# Perfectly elastic demand

There is talk of perfectly elastic demand when a change in the price, regardless of its proportion, corresponds to astronomical variation in the quantity demanded.

Generally, for goods with this type of elasticity, consumers are not willing to pay more than a certain price, regardless of the quantity demanded. There are economic goods that, at a given price, their demand practically tends to infinity.

Look at the graph in the previous figure. The demand curve is displayed as a horizontal line at its price. This form of the demand curve tells us that the quantity demanded tends to infinity before any variation in its price. So that for any good with this elasticity its demand quantity will be infinitely sensitive to any price variation.
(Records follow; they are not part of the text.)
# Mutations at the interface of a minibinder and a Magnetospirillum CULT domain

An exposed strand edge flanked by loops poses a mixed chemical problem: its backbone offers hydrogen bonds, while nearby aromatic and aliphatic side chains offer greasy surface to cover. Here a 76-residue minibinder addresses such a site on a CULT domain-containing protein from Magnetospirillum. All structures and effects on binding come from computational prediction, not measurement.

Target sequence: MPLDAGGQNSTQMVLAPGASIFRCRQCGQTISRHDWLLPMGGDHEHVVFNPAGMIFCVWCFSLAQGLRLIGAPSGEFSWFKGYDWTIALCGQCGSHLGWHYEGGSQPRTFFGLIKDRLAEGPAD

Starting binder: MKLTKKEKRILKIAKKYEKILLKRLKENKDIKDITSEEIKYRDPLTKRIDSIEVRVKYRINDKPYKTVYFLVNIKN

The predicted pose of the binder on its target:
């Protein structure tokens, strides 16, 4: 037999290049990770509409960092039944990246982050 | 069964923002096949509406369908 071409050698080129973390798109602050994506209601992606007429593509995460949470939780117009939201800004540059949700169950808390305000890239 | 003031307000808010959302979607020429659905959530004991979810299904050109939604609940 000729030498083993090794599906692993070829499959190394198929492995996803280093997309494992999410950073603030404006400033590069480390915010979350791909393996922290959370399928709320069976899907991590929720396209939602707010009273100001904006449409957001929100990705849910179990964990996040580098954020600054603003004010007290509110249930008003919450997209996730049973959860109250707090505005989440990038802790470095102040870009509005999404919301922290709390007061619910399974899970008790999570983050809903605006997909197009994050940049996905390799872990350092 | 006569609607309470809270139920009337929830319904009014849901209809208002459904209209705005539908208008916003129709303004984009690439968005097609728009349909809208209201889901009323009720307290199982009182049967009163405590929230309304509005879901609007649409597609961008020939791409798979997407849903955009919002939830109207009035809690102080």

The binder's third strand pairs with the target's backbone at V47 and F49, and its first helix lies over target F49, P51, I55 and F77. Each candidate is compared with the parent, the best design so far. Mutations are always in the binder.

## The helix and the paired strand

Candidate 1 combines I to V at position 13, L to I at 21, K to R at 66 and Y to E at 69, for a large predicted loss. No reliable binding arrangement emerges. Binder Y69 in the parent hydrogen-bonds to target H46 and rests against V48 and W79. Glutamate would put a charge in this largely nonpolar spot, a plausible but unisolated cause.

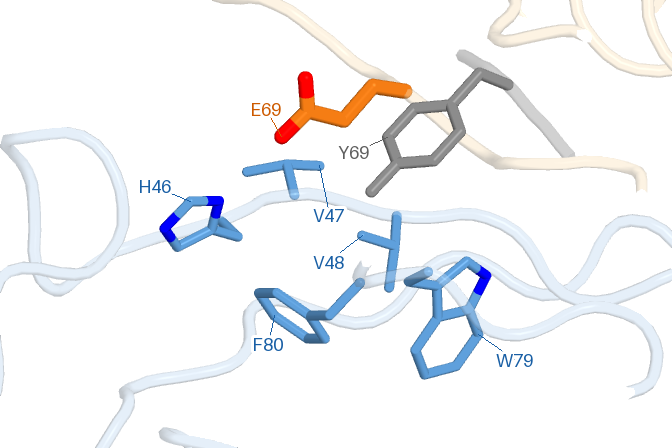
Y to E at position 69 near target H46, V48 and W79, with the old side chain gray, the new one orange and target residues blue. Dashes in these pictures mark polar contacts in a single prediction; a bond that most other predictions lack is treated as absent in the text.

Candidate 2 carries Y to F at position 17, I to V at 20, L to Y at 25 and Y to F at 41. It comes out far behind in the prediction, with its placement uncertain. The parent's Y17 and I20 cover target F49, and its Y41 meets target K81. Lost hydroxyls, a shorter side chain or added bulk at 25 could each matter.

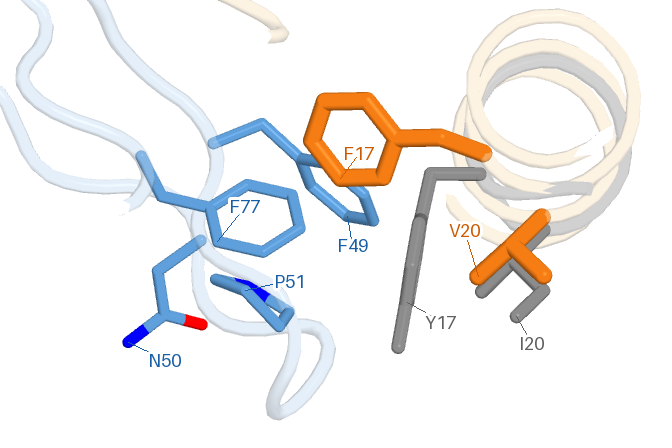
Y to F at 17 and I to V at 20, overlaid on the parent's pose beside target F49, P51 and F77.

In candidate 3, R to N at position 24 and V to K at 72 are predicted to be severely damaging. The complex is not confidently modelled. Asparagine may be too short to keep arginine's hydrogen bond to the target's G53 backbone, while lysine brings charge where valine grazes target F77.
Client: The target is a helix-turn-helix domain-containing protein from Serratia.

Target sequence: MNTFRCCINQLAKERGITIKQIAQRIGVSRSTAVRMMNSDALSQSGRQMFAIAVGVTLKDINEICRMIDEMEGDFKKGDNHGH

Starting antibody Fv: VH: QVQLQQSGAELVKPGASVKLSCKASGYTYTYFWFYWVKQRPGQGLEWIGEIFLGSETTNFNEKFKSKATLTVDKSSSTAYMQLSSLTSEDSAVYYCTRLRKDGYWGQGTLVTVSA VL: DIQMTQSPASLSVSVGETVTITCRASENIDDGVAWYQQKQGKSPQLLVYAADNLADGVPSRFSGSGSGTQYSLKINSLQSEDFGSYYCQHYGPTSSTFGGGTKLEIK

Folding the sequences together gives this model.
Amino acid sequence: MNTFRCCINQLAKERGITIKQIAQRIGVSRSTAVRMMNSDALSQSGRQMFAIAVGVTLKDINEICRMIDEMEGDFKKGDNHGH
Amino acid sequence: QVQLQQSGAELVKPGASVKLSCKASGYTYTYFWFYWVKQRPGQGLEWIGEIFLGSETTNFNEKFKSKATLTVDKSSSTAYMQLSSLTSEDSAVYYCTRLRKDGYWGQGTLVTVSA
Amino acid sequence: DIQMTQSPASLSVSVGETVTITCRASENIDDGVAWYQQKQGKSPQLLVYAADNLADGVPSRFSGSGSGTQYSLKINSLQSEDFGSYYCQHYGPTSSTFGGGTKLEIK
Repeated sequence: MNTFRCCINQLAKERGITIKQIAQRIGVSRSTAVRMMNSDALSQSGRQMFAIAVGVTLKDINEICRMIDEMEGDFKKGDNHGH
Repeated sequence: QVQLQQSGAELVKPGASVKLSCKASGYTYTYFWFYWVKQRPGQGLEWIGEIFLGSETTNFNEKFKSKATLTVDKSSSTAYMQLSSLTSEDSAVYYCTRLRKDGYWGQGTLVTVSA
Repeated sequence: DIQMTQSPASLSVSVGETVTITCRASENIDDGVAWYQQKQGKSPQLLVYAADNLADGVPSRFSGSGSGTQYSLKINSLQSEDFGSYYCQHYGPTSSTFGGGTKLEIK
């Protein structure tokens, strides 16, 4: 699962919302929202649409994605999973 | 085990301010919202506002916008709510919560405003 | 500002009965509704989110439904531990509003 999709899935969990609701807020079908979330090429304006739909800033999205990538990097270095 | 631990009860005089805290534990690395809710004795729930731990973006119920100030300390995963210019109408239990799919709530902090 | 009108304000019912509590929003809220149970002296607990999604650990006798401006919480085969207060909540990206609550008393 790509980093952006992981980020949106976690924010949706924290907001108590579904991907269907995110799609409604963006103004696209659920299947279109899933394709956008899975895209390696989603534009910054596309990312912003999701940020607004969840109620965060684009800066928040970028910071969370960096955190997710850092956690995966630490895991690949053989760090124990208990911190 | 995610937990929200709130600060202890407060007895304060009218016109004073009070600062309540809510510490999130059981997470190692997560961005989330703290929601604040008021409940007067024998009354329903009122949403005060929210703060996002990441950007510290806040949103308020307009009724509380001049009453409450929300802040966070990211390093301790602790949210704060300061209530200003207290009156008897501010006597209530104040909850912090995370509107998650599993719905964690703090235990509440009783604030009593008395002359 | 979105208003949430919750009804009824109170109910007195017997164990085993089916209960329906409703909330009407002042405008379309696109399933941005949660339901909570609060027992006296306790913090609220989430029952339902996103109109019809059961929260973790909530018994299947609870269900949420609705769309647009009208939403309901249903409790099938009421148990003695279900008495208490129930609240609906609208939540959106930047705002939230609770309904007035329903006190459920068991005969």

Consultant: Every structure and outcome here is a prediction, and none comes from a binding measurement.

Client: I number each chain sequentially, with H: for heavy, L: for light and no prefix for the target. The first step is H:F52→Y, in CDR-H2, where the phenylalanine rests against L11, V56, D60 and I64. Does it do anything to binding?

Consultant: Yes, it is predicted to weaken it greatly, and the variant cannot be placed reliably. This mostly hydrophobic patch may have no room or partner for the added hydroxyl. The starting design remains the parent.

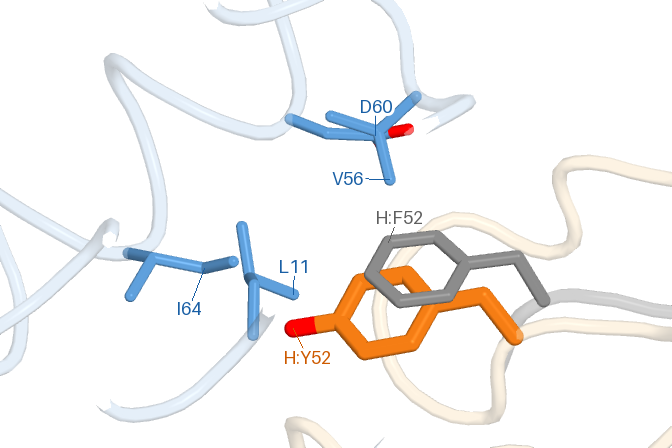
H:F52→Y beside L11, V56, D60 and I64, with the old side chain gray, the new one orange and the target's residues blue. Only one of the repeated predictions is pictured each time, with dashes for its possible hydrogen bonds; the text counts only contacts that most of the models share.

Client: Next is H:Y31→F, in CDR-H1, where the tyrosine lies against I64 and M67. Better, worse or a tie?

If the price of a given good with this type of elasticity passes, for example, from 10 to 12 euros, it would result in a fall to zero in its demand. Conversely, if the price went from 10 to 8 euros, it would result in a demand current classified as infinite.

## Example of goods with perfectly elastic demand

Outside of economic theory, it is difficult to find goods that perfectly meet the characteristic of this type of elasticity. However, as a typical case for the case, some goods that have this elasticity can be cited.

• Phone
• Drinking water
• Sale of fruits
• Sale of vegetables

The reality is that in the face of this type of goods, when the price drops, consumers feel strongly encouraged to continually consume large quantities of them. Meanwhile, given the increase in price, consumers feel greatly discouraged to reduce their consumption vertiginously.

Companies that sell this type of goods are in a perfect competition market. As this type of market is made up of a large number of small businesses, of which none can influence the price, the consumer is incredibly motivated by the price.

If a firm decides to raise the price it will receive consumer rejection, making its sale fall to zero. Thus, a firm cravingly decided to lower the price, consumers could sue until they reach amounts that the firm would not be able to produce.

## Formula for perfectly elastic elasticity

To determine if we are facing a good with perfectly elastic demand, the following formula is used:

## Example of calculation with perfectly elastic demand

Statistical data reflect that the price of apples has remained at 10 euros since December last year. However, its demand increased from 20 to 27 million in December this year.